> **TASK PROMPT**:
Output exactly, with nothing added, the entries from the first line through the line with "Computed backbone of".

======== RECORDS SHOWN ========

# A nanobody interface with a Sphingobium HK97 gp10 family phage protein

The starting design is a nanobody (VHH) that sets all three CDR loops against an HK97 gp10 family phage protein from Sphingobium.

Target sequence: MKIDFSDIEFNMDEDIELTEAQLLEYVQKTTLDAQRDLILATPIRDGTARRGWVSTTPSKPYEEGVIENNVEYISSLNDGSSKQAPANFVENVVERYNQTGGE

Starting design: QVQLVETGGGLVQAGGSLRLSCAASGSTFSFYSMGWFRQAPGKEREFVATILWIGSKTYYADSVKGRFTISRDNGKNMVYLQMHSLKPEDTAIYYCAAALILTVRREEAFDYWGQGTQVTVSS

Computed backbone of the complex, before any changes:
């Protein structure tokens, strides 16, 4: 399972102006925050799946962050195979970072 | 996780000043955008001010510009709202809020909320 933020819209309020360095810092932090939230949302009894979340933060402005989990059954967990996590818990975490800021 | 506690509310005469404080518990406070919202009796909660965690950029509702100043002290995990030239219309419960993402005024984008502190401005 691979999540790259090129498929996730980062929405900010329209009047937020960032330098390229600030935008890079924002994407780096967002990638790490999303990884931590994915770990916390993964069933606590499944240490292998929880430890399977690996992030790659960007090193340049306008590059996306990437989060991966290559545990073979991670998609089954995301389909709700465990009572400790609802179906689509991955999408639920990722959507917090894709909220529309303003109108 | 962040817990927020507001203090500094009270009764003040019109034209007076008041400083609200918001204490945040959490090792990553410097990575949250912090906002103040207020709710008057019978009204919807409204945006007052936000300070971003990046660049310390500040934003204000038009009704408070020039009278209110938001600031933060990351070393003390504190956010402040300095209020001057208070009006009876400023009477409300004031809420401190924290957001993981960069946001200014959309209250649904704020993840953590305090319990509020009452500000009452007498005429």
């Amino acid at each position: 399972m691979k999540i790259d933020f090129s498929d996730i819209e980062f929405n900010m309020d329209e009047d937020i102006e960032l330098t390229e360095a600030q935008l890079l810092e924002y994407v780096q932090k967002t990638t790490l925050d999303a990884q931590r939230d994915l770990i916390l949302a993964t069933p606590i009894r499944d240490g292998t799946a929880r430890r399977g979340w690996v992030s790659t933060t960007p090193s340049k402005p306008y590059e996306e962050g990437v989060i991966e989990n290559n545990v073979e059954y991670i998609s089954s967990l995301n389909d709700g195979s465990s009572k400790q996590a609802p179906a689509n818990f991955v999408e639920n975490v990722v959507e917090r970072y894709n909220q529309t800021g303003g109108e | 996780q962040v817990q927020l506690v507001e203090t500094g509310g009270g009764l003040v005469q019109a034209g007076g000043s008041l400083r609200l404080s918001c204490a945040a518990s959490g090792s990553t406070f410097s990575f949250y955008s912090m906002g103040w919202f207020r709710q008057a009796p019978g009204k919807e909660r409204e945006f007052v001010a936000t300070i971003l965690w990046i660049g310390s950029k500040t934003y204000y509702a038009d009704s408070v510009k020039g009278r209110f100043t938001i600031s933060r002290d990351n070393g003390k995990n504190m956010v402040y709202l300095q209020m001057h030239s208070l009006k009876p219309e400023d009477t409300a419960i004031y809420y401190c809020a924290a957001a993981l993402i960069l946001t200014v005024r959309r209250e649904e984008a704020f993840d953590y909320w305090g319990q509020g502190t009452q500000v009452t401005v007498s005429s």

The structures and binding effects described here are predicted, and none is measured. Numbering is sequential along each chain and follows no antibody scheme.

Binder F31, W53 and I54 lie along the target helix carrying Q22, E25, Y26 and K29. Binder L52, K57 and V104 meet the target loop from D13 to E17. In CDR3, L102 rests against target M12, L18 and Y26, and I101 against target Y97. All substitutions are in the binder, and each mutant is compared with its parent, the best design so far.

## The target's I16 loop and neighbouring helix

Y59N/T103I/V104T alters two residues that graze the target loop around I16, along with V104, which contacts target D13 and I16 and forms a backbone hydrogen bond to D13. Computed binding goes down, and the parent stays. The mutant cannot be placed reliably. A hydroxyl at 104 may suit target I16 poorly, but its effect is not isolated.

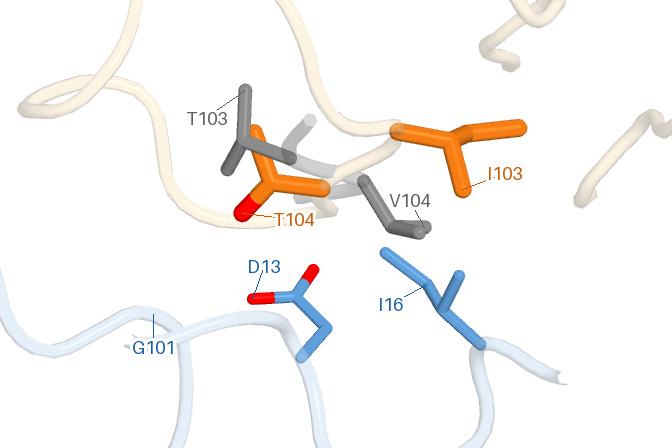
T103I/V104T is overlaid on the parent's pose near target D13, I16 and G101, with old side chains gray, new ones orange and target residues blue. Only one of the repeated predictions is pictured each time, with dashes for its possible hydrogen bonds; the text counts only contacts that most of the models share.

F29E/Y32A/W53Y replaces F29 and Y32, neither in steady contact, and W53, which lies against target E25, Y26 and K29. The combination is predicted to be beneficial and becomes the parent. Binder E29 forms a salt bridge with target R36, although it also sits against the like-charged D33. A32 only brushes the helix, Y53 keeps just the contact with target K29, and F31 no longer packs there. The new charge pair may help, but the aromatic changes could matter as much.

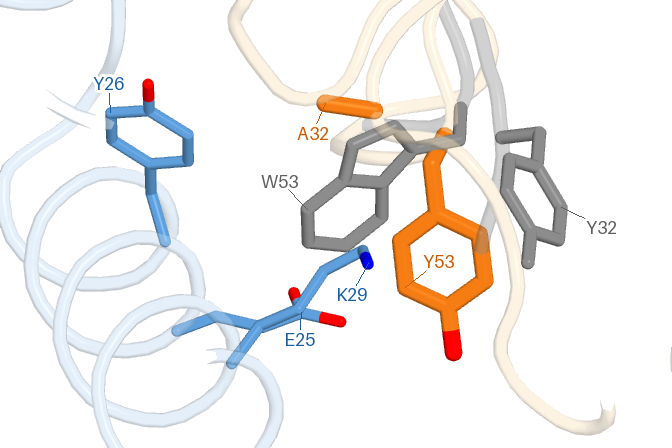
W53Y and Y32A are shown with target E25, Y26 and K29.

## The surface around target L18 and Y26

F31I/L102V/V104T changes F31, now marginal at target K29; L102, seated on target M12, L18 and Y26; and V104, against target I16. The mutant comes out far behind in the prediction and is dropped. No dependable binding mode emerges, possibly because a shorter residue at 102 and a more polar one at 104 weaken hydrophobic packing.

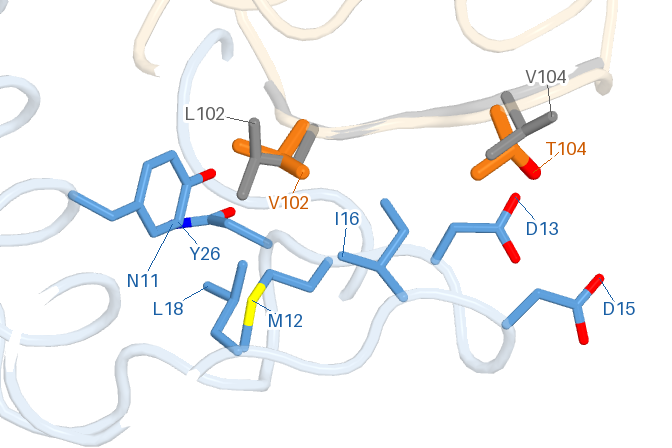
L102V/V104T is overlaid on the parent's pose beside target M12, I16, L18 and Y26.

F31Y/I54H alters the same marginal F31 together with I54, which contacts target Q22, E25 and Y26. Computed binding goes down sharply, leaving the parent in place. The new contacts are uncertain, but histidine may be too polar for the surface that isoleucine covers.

========

> **REPLY TO THE EXERCISE**:
# A nanobody interface with a Sphingobium HK97 gp10 family phage protein

The starting design is a nanobody (VHH) that sets all three CDR loops against an HK97 gp10 family phage protein from Sphingobium.

Target sequence: MKIDFSDIEFNMDEDIELTEAQLLEYVQKTTLDAQRDLILATPIRDGTARRGWVSTTPSKPYEEGVIENNVEYISSLNDGSSKQAPANFVENVVERYNQTGGE

Starting design: QVQLVETGGGLVQAGGSLRLSCAASGSTFSFYSMGWFRQAPGKEREFVATILWIGSKTYYADSVKGRFTISRDNGKNMVYLQMHSLKPEDTAIYYCAAALILTVRREEAFDYWGQGTQVTVSS

Computed backbone of the complex, before any changes:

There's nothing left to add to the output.